Uma das razões que me fizeram querer escrever isso foi ler os comentários do DeMar (DeRozan, jogador à época no Toronto Raptors, que na melhor temporada de sua carreira, revelou sofrer de depressão) na semana passada sobre depressão. Eu joguei contra o DeMar durante anos, mas eu jamais poderia imaginar que ele estivesse lutando contra alguma coisa. Realmente faz você pensar sobre como todos nós andamos com experiências e lutas – todo tipo de coisa – e algumas vezes pensamos que somos os únicos passando por isso. A realidade é que provavelmente nós temos muito em comum com o que nossos amigos, colegas e vizinhos estão passando. Então eu não estou dizendo que todo mundo deve compartilhar seus segredos mais profundos – nem tudo deve ser público e é uma escolha pessoal de cada um. Mas criar um ambiente melhor para conversar a respeito de saúde mental… é aí que nós precisamos chegar.

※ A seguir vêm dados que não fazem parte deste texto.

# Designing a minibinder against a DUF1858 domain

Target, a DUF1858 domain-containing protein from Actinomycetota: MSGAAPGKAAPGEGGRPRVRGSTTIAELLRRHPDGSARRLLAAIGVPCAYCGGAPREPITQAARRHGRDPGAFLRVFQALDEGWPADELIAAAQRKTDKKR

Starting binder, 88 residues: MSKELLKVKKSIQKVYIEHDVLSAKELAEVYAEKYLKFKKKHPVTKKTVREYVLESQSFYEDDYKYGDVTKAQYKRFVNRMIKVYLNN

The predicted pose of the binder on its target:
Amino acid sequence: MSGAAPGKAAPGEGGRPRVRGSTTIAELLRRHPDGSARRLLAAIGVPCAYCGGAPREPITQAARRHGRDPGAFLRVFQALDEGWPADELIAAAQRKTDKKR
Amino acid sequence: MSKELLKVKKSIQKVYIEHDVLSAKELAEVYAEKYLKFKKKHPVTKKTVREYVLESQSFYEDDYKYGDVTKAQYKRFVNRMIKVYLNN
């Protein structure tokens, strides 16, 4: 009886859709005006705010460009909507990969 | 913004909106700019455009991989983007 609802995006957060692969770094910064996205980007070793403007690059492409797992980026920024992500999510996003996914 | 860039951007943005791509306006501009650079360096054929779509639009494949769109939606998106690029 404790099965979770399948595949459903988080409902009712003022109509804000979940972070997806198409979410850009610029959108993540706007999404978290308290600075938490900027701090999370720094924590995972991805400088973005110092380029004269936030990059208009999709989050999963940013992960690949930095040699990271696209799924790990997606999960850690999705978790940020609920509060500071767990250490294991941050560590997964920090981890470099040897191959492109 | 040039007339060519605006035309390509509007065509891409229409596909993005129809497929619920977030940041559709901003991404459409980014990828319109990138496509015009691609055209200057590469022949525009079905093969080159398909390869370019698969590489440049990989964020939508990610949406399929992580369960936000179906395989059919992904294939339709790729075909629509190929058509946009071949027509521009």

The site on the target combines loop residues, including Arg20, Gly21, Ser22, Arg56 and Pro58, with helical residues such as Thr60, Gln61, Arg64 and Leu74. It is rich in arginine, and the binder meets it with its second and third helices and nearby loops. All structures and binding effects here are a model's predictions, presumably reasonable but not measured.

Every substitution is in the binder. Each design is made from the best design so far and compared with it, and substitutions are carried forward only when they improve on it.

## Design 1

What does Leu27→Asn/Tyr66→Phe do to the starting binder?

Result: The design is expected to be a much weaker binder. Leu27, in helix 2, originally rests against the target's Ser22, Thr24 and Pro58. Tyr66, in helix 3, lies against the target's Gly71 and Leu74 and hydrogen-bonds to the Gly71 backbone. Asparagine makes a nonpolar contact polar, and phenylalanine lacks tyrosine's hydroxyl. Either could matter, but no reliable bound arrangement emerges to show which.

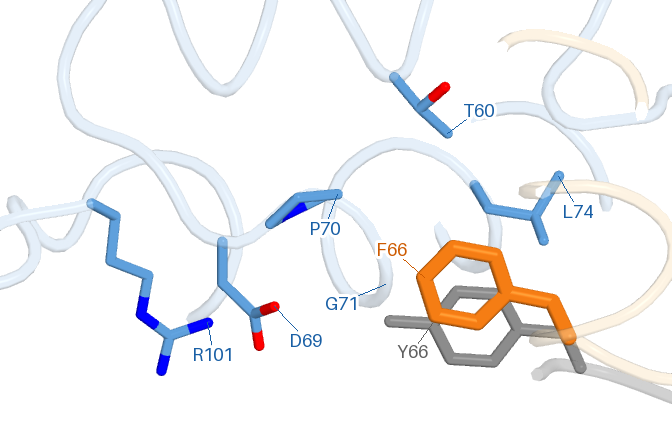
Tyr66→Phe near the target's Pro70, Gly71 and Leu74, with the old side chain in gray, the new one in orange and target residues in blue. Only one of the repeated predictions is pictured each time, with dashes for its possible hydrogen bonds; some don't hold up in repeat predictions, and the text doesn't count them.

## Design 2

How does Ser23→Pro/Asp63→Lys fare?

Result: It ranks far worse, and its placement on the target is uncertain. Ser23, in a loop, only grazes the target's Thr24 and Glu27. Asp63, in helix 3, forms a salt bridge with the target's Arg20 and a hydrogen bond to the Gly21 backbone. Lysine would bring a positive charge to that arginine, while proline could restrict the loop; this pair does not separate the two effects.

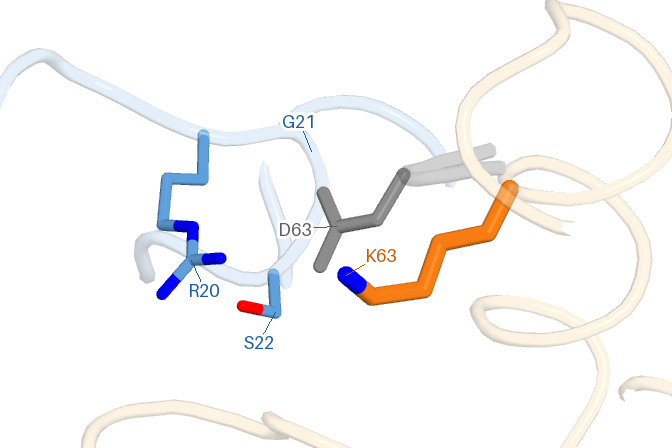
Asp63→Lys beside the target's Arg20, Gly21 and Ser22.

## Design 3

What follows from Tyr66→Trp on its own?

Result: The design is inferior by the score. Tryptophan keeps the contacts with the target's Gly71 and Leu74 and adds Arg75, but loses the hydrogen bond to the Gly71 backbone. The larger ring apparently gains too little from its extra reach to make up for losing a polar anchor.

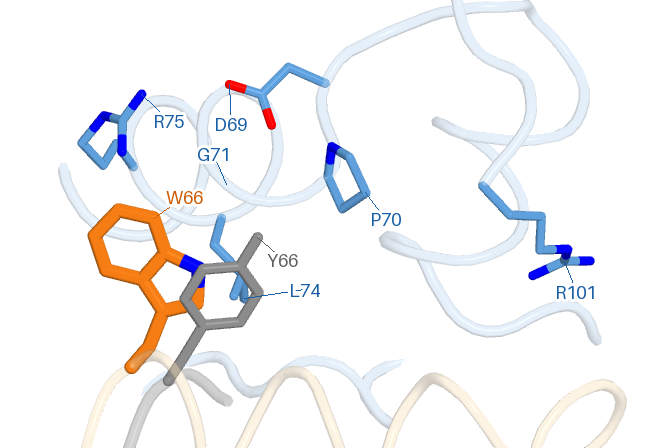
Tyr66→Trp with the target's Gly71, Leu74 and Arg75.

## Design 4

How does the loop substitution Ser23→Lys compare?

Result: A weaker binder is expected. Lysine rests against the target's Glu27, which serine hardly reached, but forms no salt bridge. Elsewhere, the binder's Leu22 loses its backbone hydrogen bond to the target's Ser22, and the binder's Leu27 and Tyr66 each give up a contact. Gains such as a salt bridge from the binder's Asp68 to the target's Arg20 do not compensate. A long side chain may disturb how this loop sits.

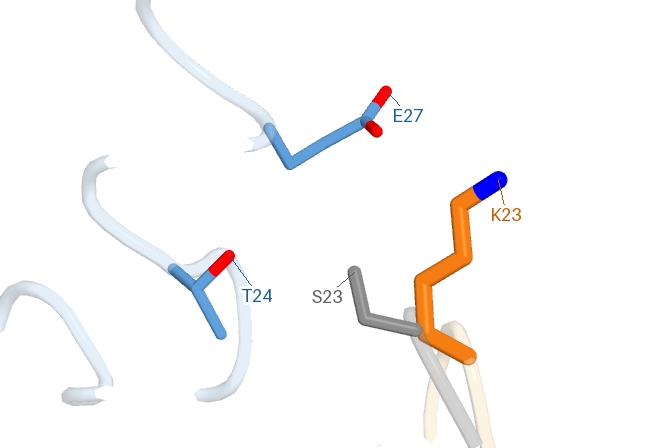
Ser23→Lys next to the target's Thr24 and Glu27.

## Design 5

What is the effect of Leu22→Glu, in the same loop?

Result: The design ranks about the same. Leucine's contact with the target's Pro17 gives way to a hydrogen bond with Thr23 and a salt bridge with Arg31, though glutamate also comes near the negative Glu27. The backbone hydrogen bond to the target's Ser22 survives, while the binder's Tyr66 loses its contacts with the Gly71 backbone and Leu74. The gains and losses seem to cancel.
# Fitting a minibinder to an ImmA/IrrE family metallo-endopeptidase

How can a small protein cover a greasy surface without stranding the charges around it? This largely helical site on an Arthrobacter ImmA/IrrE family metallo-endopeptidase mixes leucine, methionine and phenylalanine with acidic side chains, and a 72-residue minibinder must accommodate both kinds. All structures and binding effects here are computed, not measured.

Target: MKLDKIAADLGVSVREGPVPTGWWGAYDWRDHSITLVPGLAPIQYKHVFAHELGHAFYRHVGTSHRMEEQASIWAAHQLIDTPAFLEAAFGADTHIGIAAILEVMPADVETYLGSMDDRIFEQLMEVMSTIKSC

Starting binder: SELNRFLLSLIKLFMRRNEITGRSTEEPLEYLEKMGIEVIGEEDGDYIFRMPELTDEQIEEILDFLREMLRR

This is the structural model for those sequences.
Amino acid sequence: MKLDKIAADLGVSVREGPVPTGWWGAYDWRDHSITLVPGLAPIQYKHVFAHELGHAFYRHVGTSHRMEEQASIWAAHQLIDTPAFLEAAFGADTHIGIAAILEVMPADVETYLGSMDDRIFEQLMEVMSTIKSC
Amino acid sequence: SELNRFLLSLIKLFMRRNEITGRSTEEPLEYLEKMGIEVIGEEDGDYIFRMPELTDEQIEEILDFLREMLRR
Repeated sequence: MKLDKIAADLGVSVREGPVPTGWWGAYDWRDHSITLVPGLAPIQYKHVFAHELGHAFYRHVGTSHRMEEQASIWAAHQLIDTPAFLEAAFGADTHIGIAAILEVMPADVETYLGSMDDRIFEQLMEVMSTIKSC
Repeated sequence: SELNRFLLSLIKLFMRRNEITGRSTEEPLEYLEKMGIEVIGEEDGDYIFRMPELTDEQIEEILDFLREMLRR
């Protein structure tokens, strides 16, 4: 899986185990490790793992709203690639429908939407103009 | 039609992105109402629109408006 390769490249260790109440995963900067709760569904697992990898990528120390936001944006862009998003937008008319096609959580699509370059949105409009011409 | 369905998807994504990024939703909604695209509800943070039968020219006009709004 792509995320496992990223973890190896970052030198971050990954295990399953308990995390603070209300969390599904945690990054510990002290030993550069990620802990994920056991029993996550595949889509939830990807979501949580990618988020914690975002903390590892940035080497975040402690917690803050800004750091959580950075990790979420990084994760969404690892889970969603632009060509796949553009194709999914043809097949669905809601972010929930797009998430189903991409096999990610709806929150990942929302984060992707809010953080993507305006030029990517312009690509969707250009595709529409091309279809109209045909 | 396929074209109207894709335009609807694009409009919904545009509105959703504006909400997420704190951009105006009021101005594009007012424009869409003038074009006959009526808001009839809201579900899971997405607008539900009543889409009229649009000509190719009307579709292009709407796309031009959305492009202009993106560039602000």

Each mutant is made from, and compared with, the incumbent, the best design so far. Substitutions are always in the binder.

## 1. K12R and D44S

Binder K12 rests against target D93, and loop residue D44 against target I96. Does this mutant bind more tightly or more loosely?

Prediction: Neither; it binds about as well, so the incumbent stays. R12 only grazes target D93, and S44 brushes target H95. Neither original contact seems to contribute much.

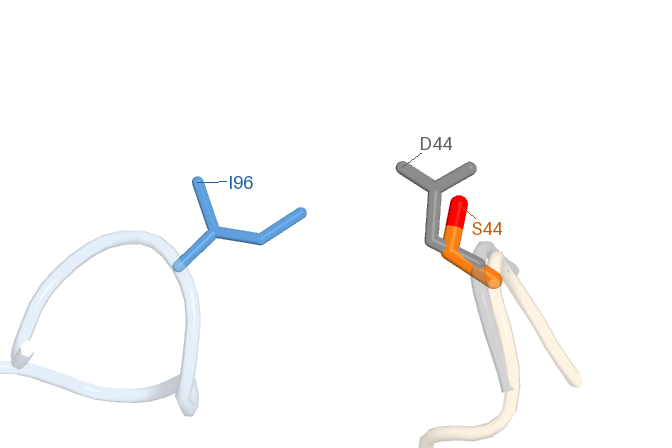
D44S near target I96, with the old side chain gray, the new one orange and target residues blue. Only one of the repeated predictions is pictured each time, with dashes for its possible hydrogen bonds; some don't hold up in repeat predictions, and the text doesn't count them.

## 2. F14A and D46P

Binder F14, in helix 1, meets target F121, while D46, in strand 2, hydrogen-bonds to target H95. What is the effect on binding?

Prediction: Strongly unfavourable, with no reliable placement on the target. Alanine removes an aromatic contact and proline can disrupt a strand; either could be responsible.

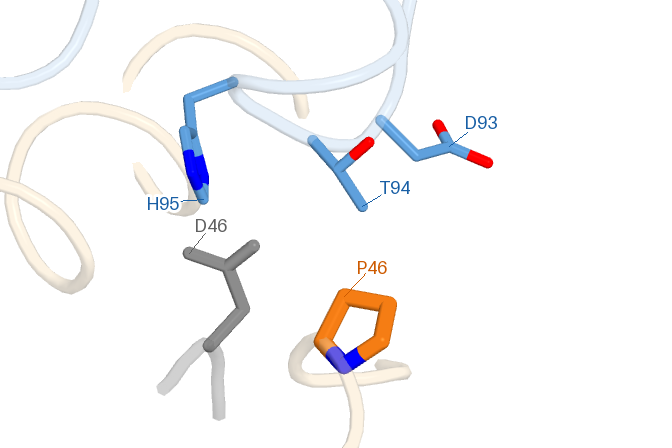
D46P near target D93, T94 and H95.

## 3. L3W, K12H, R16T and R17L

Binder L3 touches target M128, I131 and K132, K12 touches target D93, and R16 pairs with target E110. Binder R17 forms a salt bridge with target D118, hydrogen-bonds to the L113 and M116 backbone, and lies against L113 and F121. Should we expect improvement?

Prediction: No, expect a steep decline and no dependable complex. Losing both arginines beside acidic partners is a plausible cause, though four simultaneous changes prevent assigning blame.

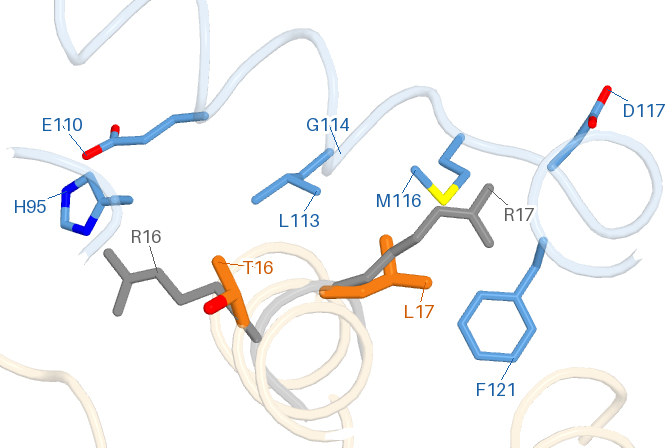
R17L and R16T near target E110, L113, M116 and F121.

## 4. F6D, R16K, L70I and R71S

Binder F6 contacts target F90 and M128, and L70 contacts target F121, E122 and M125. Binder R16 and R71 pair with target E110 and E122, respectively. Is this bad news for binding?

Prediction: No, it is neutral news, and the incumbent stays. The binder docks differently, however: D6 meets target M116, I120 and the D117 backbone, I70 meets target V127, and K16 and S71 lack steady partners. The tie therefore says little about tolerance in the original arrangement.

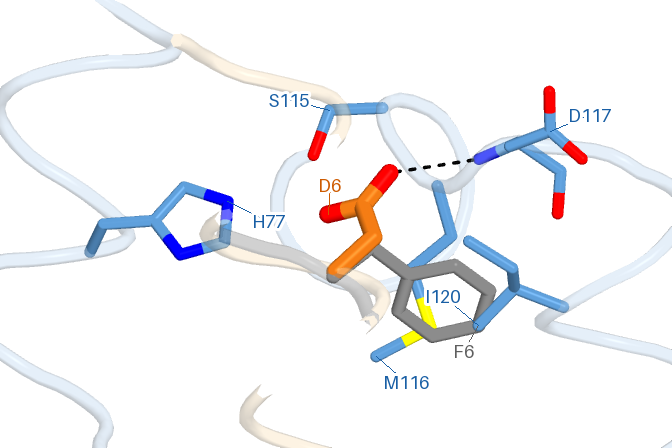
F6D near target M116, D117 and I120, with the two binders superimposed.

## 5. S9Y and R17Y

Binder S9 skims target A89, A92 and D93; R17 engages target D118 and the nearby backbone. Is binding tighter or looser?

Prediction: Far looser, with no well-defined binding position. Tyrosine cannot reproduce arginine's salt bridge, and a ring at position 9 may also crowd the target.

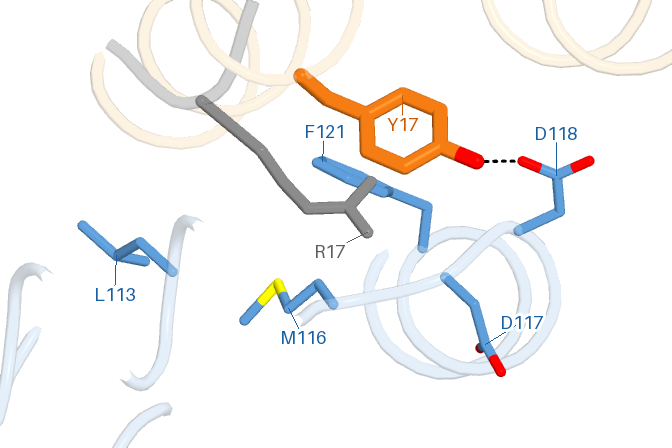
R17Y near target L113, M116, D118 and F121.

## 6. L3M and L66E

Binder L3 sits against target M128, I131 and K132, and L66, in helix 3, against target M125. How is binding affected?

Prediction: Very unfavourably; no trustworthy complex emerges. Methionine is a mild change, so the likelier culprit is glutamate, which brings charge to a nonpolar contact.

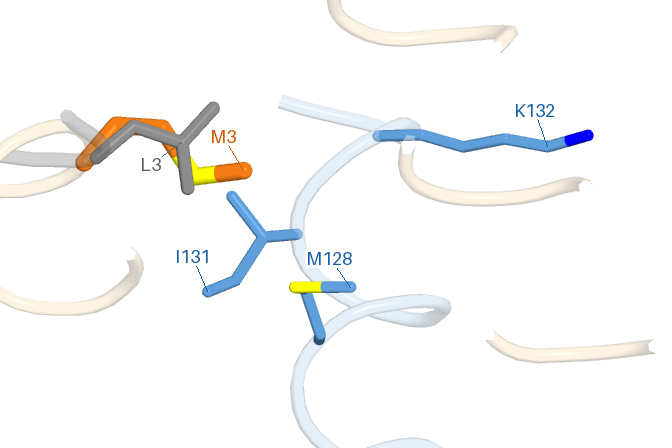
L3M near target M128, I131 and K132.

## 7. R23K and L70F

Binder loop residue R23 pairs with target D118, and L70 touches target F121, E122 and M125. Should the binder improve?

Porque só em compartilhar o que ele compartilhou, DeMar provavelmente ajudou algumas pessoas – e talvez muito mais pessoas que a gente saiba – a sentirem que não estão malucas ou esquisitas ao lutarem contra a depressão. Os comentários dele ajudaram a tirar um peso desse estigma, e eu acho que é aí que a esperança reside.

Eu quero deixar claro que eu ainda não entendi tudo a respeito disso. Eu estou só começando a fazer o trabalho duro de conhecer a mim mesmo. Durante 29 anos, eu evitei isso. Agora eu estou tentando ser verdadeiro comigo mesmo. Estou tentando ser bom para as pessoas da minha vida. Estou tentando encarar as coisas desconfortáveis da minha vida enquanto também tento aproveitar, e ser grato, pelas coisas boas. Estou tentando abraçar tudo, o bom, o mau e o feio.

Eu quero finalizar com algo que eu venho tentando me lembrar durante esses dias: Todo mundo está passando por alguma coisa que nós não podemos ver.

Eu quero escrever isso de novo: Todo mundo está passando por alguma coisa que nós não podemos ver.

O lance é, por não podermos ver, nós não sabemos quem está passando pelo quê, nem quando e nem sempre sabemos o porquê. Saúde mental é algo invisível, mas toca a todos nós de uma maneira ou de outra. É parte da vida. Como o DeMar disse, “você nunca sabe pelo que a pessoa está passando”.

Saúde mental não é só coisa de atleta. O que você faz da vida não deve definir quem você é. Isso é uma coisa de todo mundo. Não importa sob que circunstâncias, todos nós carregamos coisas que machucam – e podem nos machucar se mantermos isso enterrado na gente. Não falar sobre nossas vidas pessoais nos priva de realmente nos conhecermos e nos priva da chance de ajudar quem precisa. Então se você está lendo isso e passando por um momento difícil, não importa se para você pareça grande ou pequeno, eu quero lembrar que você não é esquisito ou diferente por compartilhar o que você está passando.

Pelo contrário. Pode ser a coisa mais importante que você pode fazer. Foi para mim.